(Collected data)
=== Section Start ===

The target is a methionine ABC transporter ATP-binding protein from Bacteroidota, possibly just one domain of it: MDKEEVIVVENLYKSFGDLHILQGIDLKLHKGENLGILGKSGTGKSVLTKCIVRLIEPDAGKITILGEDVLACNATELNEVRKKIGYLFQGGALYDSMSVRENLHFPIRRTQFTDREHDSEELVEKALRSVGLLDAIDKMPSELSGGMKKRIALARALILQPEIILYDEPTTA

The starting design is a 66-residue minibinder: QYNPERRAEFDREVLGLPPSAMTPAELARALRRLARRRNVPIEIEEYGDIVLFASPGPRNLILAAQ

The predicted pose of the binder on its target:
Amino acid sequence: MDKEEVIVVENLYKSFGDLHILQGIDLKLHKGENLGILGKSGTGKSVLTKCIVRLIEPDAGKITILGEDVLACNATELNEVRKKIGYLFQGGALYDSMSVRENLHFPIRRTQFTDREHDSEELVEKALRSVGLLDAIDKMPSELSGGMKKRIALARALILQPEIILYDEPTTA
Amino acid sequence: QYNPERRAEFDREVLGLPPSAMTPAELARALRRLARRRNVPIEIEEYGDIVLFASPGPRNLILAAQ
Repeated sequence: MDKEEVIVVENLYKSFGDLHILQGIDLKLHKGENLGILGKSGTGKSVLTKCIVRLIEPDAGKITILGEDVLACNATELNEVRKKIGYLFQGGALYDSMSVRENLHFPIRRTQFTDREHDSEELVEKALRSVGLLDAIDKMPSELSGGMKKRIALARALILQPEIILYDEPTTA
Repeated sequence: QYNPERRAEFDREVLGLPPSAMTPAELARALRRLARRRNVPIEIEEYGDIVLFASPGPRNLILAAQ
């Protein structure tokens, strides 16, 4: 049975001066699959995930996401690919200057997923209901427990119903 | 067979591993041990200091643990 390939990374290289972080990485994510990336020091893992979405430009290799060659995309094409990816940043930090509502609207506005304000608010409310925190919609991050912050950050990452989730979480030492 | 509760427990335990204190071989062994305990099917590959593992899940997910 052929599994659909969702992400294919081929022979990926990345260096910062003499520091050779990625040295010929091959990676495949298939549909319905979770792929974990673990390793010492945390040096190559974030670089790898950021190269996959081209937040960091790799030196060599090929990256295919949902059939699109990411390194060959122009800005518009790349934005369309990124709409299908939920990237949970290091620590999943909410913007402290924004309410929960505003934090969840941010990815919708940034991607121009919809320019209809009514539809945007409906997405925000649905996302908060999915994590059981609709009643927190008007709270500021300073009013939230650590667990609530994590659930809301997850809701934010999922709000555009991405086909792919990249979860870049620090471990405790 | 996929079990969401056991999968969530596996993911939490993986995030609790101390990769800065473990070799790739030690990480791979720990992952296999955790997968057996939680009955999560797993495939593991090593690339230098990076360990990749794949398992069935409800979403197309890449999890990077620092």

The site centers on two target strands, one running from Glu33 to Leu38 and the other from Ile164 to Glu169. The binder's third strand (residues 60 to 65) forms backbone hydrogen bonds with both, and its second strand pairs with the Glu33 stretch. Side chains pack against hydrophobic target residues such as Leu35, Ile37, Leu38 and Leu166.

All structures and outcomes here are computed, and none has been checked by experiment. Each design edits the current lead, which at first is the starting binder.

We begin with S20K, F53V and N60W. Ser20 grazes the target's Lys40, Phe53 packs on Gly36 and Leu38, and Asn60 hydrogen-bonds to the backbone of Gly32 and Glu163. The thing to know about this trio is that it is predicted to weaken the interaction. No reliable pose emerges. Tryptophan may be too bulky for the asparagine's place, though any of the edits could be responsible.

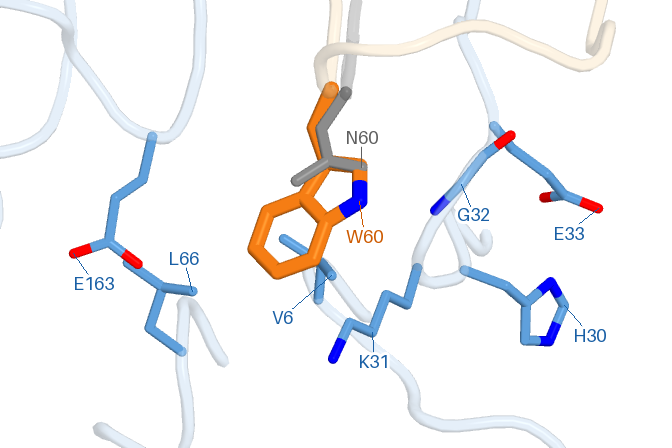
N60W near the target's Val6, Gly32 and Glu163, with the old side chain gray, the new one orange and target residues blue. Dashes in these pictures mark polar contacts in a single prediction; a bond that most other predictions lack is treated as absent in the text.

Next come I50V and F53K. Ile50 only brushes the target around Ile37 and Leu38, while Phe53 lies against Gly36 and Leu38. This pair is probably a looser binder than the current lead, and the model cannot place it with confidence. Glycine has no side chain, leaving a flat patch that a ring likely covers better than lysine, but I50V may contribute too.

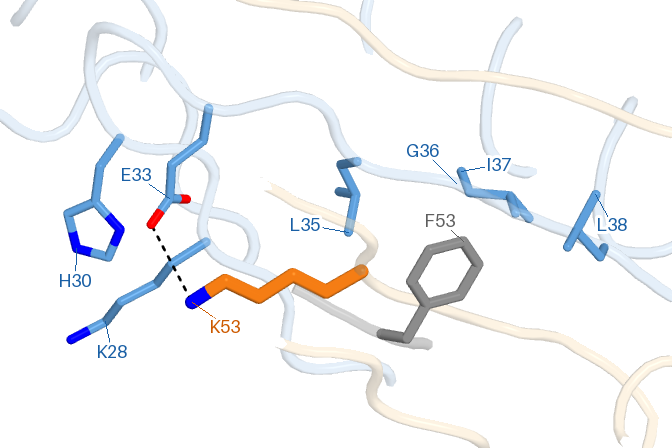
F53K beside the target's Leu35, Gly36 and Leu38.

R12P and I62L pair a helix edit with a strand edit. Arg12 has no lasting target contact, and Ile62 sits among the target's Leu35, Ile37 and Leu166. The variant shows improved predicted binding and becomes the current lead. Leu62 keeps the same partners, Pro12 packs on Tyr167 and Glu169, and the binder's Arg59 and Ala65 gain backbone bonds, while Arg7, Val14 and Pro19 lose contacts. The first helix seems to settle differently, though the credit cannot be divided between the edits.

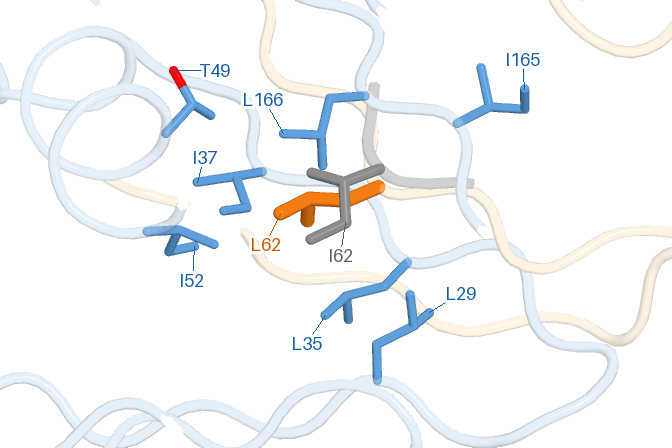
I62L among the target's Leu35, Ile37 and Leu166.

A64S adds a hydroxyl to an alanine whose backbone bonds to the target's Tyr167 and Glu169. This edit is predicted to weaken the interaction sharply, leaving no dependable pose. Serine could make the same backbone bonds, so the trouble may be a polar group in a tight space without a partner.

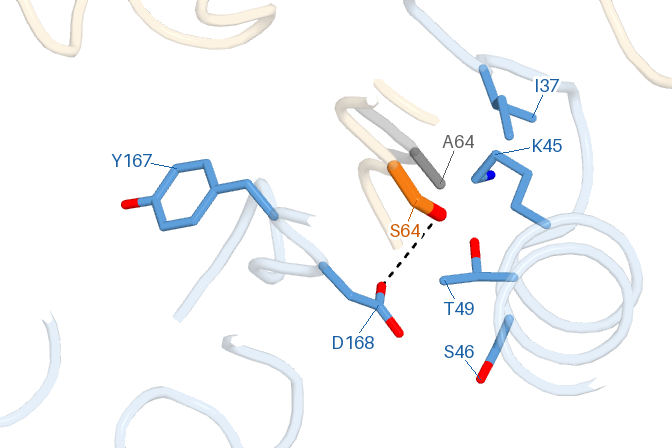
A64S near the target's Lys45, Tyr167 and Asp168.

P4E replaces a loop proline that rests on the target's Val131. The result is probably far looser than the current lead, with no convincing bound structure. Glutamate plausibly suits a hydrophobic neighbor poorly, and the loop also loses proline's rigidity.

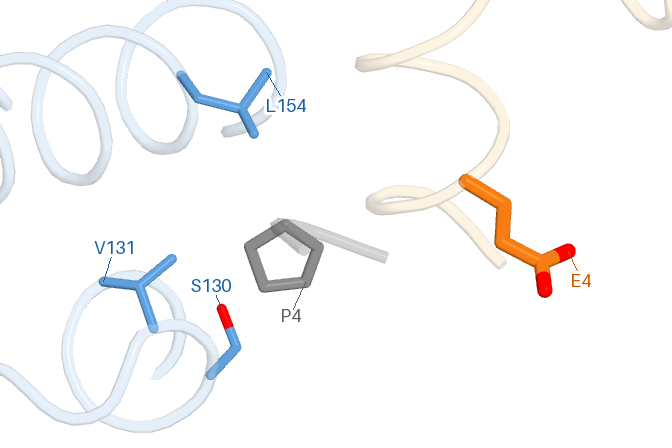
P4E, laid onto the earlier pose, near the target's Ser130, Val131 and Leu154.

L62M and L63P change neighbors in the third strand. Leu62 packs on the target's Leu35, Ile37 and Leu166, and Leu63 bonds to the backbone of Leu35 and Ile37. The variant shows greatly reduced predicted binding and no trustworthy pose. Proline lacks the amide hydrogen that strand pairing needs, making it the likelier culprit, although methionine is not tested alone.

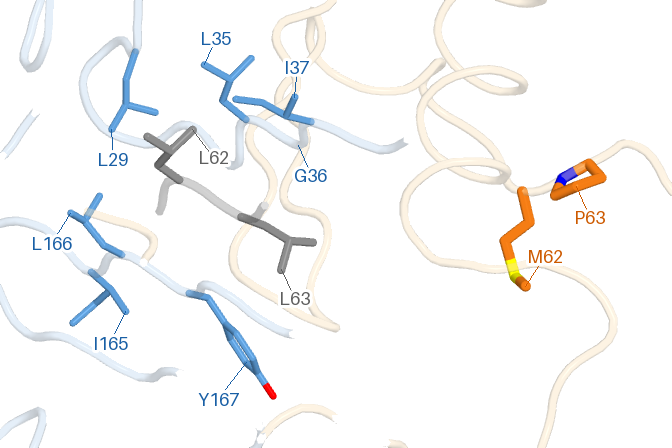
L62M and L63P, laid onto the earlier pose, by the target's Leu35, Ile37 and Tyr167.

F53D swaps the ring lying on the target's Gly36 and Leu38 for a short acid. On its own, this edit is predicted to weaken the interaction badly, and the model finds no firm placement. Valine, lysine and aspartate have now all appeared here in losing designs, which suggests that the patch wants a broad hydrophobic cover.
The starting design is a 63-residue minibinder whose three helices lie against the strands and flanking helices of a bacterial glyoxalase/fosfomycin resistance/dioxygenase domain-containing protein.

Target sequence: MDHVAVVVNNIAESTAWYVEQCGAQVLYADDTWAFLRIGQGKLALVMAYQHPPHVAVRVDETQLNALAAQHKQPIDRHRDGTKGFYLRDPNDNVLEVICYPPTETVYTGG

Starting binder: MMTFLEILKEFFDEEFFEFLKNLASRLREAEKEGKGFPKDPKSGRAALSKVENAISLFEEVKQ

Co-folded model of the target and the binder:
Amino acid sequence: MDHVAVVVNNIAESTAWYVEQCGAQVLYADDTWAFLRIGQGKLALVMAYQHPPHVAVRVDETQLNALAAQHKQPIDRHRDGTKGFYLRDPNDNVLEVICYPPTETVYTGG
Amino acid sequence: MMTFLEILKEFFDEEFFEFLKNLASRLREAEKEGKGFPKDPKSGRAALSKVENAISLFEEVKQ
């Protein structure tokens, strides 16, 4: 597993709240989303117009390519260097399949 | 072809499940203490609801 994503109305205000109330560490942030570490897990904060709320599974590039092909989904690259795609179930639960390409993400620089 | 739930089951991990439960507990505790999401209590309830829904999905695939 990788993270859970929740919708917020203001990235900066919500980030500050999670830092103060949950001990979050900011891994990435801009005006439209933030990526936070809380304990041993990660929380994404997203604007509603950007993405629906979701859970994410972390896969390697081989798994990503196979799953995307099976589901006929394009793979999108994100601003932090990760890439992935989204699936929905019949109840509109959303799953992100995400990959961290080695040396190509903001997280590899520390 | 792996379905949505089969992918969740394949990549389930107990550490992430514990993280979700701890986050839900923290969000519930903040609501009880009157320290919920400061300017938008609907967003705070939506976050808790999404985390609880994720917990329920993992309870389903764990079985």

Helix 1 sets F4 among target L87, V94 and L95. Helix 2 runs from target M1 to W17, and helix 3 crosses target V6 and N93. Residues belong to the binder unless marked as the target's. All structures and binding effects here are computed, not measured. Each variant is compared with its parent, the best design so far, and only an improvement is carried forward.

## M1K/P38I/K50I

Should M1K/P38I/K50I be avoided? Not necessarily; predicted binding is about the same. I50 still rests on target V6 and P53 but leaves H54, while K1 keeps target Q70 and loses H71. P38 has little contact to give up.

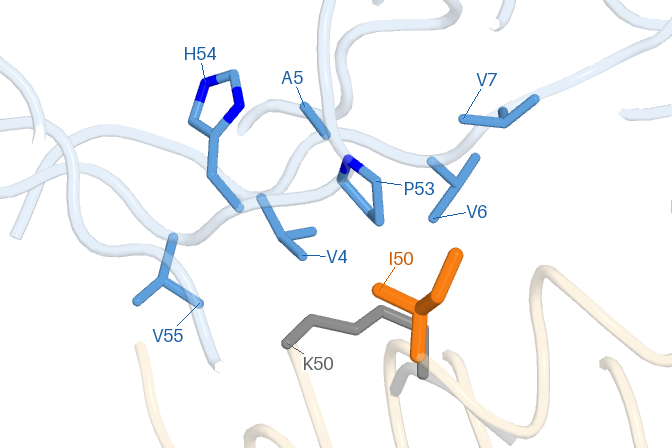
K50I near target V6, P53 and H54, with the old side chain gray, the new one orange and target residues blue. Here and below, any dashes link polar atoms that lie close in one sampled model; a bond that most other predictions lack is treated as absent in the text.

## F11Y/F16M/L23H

=== Section End ===

• _TASK PROMPT_: Reproduce the entries exactly, starting at their first line and stopping after the line with "The predicted pose".

• _OUTPUT FOR THIS EXERCISE_:
The target is a methionine ABC transporter ATP-binding protein from Bacteroidota, possibly just one domain of it: MDKEEVIVVENLYKSFGDLHILQGIDLKLHKGENLGILGKSGTGKSVLTKCIVRLIEPDAGKITILGEDVLACNATELNEVRKKIGYLFQGGALYDSMSVRENLHFPIRRTQFTDREHDSEELVEKALRSVGLLDAIDKMPSELSGGMKKRIALARALILQPEIILYDEPTTA

The starting design is a 66-residue minibinder: QYNPERRAEFDREVLGLPPSAMTPAELARALRRLARRRNVPIEIEEYGDIVLFASPGPRNLILAAQ

The predicted pose of the binder on its target:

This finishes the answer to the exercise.